There will be two one-hour examinations and a final. Each of these will be an essay examination, requiring you to answer in essay form a general question or questions. Our objective in these essay questions is not to ask you to recall a large number of facts. Rather we are more interested in how well you are able to synthesize and conceptualize a large amount of information and present an argument in a logical and coherent manner. In addition to the essay questions each exam will have several more specific identification questions. The final will count 25 percent of your final mark while each of the two one-hour exams will count 15 percent.
You also will be required to write two short, three page, double-spaced papers.

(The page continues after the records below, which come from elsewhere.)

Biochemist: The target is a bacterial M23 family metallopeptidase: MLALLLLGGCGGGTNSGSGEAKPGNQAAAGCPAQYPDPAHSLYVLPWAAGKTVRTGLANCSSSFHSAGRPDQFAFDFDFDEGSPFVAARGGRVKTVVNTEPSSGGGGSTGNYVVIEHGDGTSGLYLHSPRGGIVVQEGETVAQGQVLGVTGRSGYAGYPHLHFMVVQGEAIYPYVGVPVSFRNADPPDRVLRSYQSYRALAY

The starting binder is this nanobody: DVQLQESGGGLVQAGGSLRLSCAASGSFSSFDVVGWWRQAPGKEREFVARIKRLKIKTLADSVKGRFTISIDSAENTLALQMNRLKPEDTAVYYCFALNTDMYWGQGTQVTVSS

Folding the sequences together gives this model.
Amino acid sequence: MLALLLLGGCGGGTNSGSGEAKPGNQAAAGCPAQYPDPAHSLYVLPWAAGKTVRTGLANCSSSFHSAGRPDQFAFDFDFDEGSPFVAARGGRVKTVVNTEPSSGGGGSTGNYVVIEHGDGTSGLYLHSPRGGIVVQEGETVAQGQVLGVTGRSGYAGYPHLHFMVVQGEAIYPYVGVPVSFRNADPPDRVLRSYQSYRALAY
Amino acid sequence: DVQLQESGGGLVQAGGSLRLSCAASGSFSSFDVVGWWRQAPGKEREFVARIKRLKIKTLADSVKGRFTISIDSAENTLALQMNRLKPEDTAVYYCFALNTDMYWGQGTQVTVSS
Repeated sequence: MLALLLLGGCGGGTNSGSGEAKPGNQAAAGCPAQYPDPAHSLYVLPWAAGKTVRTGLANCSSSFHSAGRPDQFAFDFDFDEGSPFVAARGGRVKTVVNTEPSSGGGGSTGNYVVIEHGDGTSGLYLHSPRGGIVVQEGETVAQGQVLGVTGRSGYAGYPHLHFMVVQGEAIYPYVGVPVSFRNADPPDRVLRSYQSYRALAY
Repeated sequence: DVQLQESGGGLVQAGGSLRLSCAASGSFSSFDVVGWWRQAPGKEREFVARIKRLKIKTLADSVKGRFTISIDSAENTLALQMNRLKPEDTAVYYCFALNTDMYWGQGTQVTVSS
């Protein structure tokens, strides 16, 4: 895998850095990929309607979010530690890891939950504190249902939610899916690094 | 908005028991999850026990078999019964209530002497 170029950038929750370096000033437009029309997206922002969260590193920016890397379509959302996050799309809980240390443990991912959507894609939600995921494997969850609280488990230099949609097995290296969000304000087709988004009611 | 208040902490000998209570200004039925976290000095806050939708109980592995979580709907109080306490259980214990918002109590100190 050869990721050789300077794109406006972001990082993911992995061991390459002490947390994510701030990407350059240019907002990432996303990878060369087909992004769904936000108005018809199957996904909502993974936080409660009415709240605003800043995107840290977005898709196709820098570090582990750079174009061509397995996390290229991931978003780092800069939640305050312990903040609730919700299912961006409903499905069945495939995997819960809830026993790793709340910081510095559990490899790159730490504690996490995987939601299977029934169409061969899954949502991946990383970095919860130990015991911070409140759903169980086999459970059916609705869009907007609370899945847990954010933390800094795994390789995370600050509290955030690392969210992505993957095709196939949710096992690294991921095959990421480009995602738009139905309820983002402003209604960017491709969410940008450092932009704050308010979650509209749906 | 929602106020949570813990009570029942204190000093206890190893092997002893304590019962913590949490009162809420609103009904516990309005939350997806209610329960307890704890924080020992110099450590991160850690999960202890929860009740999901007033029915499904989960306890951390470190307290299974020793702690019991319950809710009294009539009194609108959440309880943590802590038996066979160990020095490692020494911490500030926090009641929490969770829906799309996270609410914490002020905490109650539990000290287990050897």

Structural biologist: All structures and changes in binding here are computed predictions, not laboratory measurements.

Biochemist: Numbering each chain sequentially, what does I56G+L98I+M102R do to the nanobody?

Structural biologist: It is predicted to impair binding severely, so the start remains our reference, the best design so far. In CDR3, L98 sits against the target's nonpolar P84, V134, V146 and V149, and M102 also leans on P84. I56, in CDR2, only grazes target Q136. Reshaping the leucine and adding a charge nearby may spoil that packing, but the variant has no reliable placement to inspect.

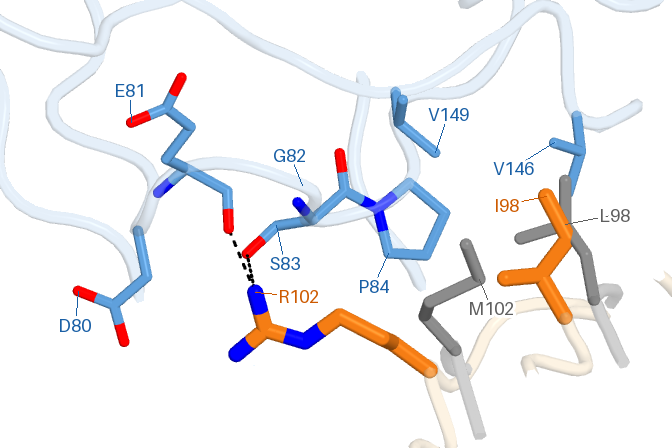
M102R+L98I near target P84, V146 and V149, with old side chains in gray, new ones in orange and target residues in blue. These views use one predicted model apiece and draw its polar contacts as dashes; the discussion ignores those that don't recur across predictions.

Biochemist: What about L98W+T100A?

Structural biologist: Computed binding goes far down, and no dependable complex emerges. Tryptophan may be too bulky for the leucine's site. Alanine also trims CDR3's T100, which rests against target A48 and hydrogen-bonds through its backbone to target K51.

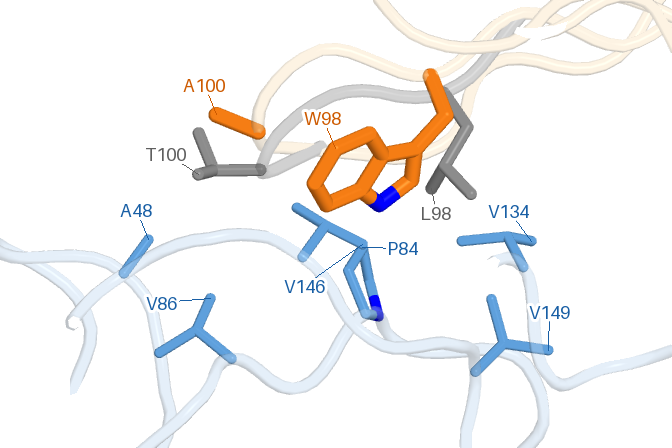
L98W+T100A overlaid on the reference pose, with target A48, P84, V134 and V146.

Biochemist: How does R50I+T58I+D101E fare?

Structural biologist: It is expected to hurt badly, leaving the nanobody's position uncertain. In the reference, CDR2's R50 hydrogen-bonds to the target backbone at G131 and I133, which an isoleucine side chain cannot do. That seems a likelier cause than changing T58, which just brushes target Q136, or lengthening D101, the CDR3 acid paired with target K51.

Each paper will count 15 per cent of your final mark.
The papers will be based upon your analysis of certain short documents in our book of readings, American Voices and American Lives edited by Wayne Franklin. The specific paper assignments, however, will be made by your TA during section meeting.
We sincerely hope that the papers will not be an exercise in futility or simply be regarded as busy work assignments. The papers, as well as the essay exams, have been designed to hone and sharpen analytical, conceptual and critical skills. In addition we hope that the papers will engage your interests and encourage your imagination and creativity.
In addition to the two lecture classes a week you will attend a small discussion class taught by one of the teaching assistants. The discussion classes are an important and critical element of History 101. For the discussion classes to be successful and for you to get the most out of the course you must have finished the assigned reading before you come to class and be prepared to discuss the material. As a general rule it is a good idea to bring the books (not the textbook) you are reading each week to class. It is quite possible that your TA will read a paragraph from the material and have you comment on it. In addition you might have questions of your own from the readings that you want to discuss. Your participation in the discussion classes and attendance will count 15 per cent of your final mark.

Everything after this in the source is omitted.